Fibrosis is a major complication related to Covid-19 [38] and is related to TGF-β elevation [35].

4. Summary

This entry adds additional explanation for the loss of GSH during infection with Covid-19. Combining the additional information with Part I suggests that a number of mechanisms conspire to deplete GSH as Covid-19 infection progresses in an individual. It has been shown that Covid-19 increases oxidation stress during attachment of the Spike protein, the N protein programs for the production of IL-6 and TGFβ, both of which deplete GSH. Co-infection with RSV will add additional stress onto the system designed to defend against oxidation stress. It is likely that oxidation stress related to loss of GSH contributes to thrombosis, which often accompanies more severe Covid-19.

This information suggests that the ability to maintain adequate GSH by endogenous or exogenous means during infection with Covid-19 may add significantly to the ability of an individual to defend against this infection.
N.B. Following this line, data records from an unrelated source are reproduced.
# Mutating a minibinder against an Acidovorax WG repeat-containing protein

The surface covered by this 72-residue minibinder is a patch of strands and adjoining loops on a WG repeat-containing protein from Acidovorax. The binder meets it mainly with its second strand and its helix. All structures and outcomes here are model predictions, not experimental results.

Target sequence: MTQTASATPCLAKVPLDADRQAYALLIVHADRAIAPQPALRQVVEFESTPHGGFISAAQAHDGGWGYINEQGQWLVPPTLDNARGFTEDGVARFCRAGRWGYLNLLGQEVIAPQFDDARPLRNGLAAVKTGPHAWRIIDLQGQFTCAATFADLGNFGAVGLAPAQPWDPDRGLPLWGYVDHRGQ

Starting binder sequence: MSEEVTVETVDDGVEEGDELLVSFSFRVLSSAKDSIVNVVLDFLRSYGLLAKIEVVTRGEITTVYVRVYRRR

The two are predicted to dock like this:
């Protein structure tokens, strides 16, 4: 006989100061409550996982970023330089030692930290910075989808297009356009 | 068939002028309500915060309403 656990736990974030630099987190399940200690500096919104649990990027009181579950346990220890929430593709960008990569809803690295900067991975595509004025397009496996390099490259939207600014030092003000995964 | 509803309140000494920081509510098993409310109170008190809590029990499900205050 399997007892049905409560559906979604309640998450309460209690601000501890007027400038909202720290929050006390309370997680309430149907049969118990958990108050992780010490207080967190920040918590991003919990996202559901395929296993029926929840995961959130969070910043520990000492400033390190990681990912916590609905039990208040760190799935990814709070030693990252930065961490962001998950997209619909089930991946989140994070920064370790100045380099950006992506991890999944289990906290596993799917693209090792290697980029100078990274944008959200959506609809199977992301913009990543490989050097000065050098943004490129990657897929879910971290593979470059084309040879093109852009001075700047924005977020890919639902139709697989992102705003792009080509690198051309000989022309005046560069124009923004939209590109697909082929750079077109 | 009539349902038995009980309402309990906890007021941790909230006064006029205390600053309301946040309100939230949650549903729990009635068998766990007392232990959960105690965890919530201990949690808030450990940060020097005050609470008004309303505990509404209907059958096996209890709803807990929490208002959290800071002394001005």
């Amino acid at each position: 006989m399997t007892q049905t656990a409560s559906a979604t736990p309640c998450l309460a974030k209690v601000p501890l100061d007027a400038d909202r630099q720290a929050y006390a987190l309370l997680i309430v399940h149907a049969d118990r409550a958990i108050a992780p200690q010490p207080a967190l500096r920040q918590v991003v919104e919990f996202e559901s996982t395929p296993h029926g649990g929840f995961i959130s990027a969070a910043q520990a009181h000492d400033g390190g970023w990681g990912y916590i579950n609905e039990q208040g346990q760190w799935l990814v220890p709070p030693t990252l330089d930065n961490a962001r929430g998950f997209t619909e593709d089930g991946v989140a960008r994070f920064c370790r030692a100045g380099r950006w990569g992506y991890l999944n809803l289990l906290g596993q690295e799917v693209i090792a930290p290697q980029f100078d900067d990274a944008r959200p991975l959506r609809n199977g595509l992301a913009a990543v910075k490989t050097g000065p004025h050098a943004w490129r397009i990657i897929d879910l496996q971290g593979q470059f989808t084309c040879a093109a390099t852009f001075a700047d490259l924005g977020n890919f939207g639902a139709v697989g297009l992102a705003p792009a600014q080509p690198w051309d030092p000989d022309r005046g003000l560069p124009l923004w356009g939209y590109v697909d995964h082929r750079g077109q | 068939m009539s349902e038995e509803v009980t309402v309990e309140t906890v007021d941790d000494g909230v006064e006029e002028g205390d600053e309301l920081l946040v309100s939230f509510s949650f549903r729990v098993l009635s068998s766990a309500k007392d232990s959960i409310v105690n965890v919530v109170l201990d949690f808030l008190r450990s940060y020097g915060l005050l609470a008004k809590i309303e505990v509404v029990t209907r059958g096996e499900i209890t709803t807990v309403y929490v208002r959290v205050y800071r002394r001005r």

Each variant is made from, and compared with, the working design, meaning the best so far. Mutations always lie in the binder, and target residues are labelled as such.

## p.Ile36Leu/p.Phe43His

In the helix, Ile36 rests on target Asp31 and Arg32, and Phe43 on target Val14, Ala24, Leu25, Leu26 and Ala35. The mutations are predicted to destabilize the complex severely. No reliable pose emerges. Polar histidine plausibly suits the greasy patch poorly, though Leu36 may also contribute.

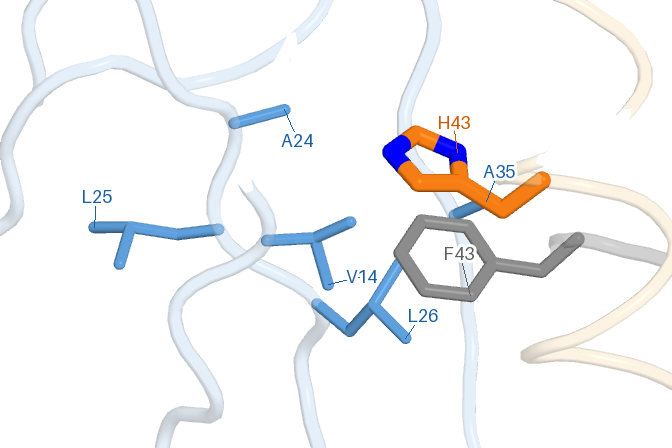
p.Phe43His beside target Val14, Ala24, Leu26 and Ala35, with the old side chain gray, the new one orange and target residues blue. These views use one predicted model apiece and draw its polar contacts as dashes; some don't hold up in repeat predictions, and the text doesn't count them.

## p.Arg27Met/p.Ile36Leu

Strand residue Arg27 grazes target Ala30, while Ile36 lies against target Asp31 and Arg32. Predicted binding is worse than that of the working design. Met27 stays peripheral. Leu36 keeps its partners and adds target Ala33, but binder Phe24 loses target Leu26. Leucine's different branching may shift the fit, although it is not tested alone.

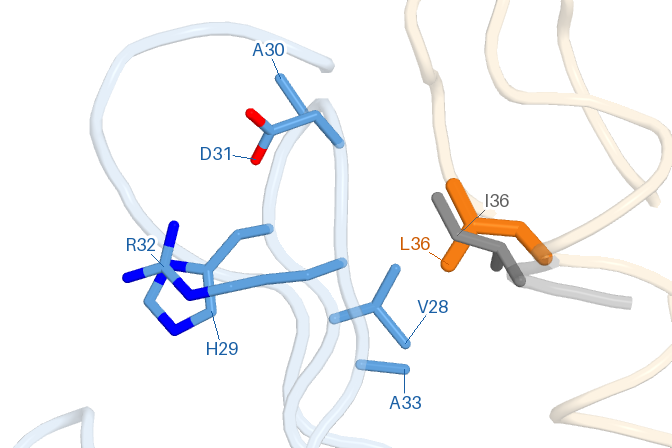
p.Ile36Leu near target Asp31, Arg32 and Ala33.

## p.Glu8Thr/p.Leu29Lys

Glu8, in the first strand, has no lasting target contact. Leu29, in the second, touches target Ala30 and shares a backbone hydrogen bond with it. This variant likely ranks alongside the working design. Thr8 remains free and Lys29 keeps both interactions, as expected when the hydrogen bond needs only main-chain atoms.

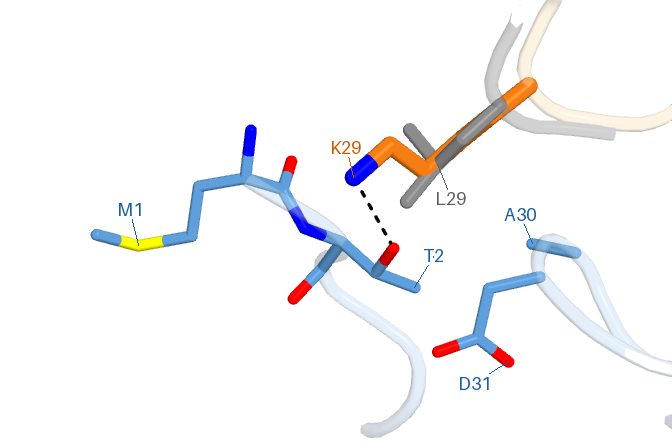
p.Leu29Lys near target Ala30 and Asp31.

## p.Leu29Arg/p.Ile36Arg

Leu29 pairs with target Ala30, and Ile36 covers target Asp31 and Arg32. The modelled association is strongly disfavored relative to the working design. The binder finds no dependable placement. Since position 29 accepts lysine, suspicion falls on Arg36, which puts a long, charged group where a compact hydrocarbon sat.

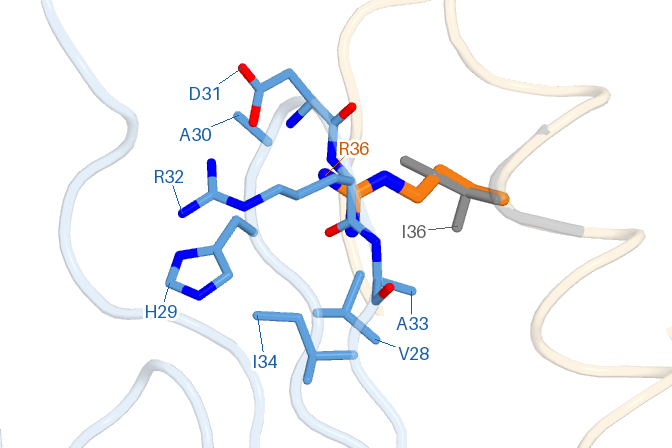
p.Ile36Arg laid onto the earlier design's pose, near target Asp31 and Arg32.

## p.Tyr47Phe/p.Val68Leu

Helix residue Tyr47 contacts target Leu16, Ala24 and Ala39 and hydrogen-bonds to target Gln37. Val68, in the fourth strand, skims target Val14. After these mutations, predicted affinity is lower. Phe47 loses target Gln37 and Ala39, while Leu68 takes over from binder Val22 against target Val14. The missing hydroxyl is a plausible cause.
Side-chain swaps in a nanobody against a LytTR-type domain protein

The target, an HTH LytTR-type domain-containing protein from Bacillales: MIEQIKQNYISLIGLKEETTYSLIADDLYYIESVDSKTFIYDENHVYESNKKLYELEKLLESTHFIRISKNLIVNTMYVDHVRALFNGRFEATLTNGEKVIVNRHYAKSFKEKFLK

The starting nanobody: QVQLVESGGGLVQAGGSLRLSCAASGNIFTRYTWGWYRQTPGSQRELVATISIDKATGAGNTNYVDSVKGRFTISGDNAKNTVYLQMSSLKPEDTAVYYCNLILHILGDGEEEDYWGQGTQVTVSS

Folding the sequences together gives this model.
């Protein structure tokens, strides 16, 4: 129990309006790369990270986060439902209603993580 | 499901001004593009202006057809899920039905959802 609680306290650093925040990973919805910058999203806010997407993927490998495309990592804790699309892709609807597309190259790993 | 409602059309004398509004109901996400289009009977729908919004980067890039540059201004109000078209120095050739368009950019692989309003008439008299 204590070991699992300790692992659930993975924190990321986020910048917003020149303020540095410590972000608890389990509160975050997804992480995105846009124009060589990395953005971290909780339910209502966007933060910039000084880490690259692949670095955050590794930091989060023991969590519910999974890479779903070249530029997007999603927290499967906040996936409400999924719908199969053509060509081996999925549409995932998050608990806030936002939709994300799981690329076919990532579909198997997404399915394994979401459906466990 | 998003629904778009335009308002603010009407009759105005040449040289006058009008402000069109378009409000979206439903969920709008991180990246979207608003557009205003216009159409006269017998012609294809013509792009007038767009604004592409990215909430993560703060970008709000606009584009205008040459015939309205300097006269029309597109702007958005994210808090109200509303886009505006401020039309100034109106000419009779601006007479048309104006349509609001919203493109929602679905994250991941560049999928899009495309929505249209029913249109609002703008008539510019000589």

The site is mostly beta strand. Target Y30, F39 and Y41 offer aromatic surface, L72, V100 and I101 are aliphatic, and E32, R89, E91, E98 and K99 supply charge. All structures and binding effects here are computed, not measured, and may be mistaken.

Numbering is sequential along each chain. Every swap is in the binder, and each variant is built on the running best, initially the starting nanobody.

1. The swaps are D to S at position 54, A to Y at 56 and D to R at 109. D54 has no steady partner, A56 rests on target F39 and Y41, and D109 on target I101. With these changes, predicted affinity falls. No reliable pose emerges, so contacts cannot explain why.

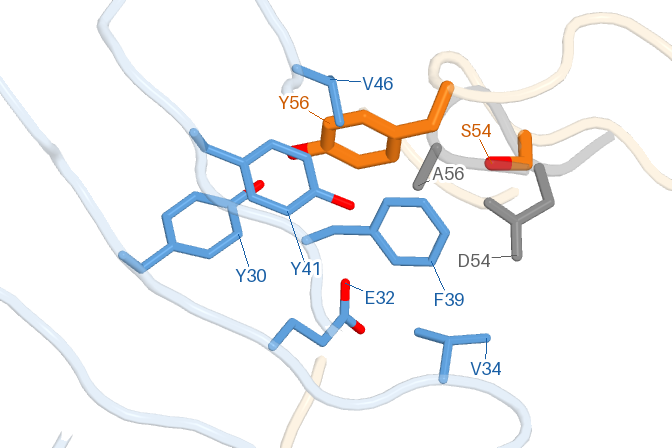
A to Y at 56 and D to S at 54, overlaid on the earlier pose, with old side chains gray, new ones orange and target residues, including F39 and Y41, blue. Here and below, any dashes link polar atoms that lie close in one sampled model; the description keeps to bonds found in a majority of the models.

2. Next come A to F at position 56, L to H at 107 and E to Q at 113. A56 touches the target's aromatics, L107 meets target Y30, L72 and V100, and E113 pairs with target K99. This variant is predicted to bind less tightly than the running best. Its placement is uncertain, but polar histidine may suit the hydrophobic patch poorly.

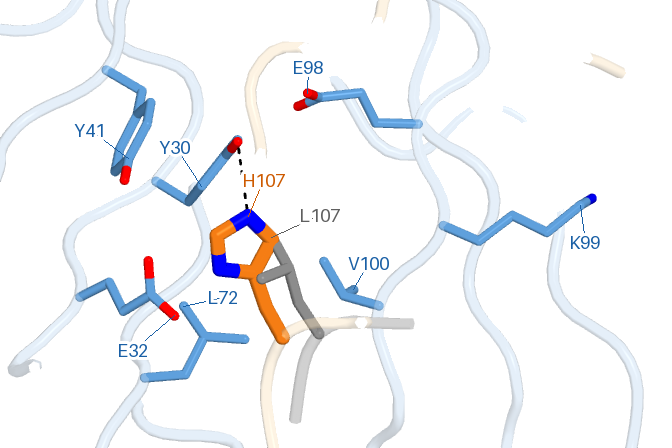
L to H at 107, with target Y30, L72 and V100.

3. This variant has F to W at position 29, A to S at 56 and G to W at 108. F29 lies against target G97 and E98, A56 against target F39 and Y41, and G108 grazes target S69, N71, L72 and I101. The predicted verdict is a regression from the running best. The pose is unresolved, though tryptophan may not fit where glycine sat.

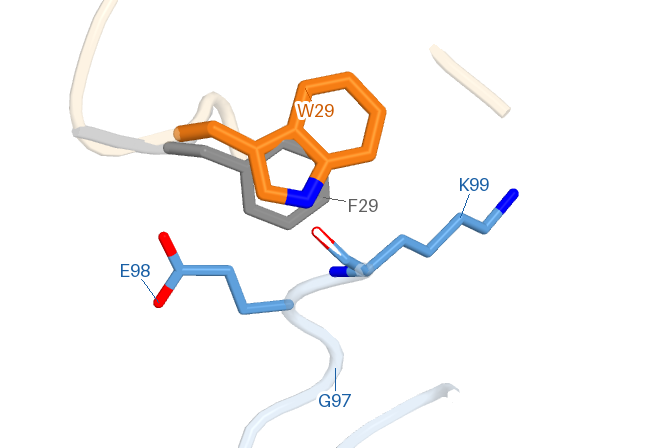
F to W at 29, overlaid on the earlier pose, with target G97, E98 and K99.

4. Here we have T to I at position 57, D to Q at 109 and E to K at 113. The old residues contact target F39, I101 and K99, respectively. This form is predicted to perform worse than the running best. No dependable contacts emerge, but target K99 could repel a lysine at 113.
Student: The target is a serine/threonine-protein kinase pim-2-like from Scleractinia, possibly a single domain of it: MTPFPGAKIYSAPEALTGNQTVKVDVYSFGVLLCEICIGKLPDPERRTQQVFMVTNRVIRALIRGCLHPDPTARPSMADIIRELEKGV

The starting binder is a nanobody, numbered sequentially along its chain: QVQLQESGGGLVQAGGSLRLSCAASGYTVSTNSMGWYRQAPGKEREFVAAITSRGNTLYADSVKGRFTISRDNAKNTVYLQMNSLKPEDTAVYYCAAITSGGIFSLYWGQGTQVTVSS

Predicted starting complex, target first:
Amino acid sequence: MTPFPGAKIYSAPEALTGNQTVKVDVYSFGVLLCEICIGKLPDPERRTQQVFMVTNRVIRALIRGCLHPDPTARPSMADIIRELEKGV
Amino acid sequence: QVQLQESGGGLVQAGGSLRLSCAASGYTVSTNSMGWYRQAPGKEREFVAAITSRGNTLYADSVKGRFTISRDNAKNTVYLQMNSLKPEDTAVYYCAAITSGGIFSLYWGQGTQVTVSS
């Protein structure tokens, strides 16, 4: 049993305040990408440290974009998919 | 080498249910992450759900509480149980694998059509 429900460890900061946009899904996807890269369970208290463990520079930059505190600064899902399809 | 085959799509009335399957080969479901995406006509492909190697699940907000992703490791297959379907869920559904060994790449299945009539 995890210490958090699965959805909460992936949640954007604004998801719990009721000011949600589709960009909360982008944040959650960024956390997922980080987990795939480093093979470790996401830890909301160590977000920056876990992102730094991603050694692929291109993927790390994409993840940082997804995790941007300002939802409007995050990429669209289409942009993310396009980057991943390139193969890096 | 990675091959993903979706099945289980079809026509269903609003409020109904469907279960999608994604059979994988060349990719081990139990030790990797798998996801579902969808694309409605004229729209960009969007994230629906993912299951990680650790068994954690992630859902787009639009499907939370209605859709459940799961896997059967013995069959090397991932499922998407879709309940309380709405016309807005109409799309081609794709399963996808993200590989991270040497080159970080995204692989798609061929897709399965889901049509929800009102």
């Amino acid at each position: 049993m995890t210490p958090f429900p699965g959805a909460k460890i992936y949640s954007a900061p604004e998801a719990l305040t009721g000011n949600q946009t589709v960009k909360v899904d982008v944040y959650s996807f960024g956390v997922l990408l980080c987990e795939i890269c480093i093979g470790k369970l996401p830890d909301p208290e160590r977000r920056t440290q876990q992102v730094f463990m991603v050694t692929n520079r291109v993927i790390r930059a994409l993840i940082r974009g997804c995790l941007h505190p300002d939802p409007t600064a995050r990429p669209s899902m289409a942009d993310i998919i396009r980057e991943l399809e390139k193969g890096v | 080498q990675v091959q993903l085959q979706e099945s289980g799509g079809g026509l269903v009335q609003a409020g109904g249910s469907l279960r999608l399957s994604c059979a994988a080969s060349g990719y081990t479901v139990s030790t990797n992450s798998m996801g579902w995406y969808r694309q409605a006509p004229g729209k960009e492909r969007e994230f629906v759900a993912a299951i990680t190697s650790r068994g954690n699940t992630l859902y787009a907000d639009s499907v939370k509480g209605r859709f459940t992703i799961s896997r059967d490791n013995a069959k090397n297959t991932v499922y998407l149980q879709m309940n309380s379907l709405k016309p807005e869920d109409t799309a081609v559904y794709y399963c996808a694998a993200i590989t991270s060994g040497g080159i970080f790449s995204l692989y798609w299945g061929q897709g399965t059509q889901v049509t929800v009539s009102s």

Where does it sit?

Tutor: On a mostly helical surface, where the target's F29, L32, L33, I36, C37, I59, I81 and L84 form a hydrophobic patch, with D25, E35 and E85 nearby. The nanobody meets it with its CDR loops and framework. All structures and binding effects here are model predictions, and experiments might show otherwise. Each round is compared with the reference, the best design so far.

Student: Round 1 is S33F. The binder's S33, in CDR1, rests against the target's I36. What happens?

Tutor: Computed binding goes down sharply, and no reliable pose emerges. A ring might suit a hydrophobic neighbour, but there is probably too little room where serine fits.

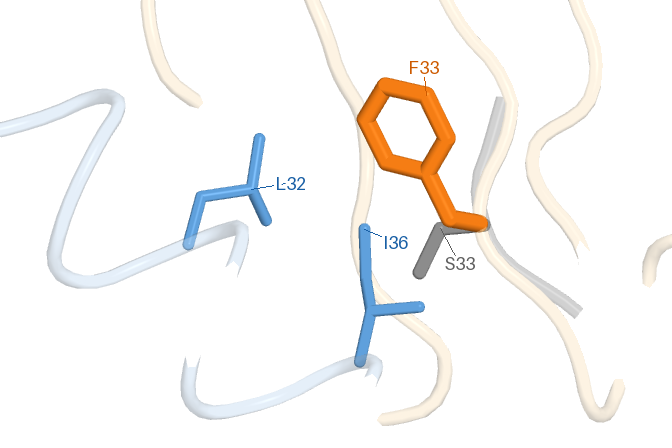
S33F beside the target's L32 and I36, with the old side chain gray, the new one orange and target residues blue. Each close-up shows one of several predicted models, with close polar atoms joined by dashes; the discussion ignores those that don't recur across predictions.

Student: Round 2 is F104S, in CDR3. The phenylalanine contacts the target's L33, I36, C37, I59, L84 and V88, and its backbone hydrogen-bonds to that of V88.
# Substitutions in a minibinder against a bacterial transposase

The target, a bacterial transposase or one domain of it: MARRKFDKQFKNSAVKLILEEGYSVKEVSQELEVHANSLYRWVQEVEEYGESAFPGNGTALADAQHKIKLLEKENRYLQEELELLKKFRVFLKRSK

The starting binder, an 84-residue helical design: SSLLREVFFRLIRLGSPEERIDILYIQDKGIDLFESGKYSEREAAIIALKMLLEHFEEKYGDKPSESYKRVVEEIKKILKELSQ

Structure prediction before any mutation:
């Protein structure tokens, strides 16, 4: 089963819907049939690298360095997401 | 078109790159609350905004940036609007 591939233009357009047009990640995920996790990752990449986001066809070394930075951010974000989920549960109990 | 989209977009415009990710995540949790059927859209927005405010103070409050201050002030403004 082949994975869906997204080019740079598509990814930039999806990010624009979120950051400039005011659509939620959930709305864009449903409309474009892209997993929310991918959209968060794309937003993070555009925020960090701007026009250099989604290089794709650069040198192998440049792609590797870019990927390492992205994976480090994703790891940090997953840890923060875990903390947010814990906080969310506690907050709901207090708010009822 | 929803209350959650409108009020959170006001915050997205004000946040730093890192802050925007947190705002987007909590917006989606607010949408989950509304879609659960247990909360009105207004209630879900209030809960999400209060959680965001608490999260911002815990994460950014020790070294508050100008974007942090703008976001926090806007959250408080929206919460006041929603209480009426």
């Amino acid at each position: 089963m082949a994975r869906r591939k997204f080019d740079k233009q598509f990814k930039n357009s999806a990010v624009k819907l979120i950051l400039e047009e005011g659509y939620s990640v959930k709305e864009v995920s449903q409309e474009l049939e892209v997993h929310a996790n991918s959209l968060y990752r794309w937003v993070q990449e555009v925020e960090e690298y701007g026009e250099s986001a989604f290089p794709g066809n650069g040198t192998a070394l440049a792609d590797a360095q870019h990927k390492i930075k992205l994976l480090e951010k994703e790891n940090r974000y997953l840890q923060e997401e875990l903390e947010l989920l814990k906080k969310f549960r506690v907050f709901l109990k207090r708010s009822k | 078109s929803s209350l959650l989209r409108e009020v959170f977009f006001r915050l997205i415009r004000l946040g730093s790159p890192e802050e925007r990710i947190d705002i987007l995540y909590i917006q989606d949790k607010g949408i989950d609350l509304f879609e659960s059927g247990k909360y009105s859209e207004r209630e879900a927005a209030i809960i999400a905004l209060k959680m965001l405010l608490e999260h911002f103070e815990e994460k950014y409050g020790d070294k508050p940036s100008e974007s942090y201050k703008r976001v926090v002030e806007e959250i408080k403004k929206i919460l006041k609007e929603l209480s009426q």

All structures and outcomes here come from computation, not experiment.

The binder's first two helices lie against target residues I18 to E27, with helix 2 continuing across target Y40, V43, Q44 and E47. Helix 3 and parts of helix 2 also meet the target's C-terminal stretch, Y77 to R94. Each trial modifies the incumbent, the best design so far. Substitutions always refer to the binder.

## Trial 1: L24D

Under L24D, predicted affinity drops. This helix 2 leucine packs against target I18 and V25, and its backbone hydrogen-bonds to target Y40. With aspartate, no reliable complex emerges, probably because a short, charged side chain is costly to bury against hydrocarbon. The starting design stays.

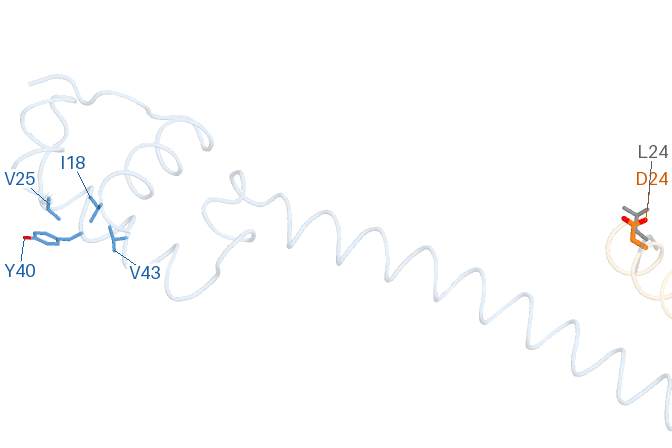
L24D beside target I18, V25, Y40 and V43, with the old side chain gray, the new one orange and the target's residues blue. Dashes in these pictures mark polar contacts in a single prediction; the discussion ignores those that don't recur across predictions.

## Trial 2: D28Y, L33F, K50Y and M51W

COVID-19 represents a historic challenge to the fields of research, infectious disease, and international healthcare. The need for detailed analysis of its pathogenesis and clinical course is readily apparent. The unprecedented acuity of a rapidly spreading pandemic presents an opportunity to advance international collaboration in the scientific community. While vaccine trials remain ongoing, physicians have been compelled to apply various treatments with established efficacy in similar viral or bacterial illnesses that also lead to bilateral pneumonia and ARDS. Here we present the antioxidant GSH as a potential untapped avenue for further investigation as intervention for COVID-19. We propose to use a formulation that contains a predominately reduced form of glutathione in the formulation rather than oxidized. In a patient that is burdened with cytokine storm, the best thing for the immune system would be to supply it with reduced glutathione such that it is already able to supply reducing equivalents from its thiol group. Our work with HIV, TB, and other pulmonary or immunosuppressive illnesses demonstrates the value of GSH as an adjunct treatment for SARS-CoV-2 infection.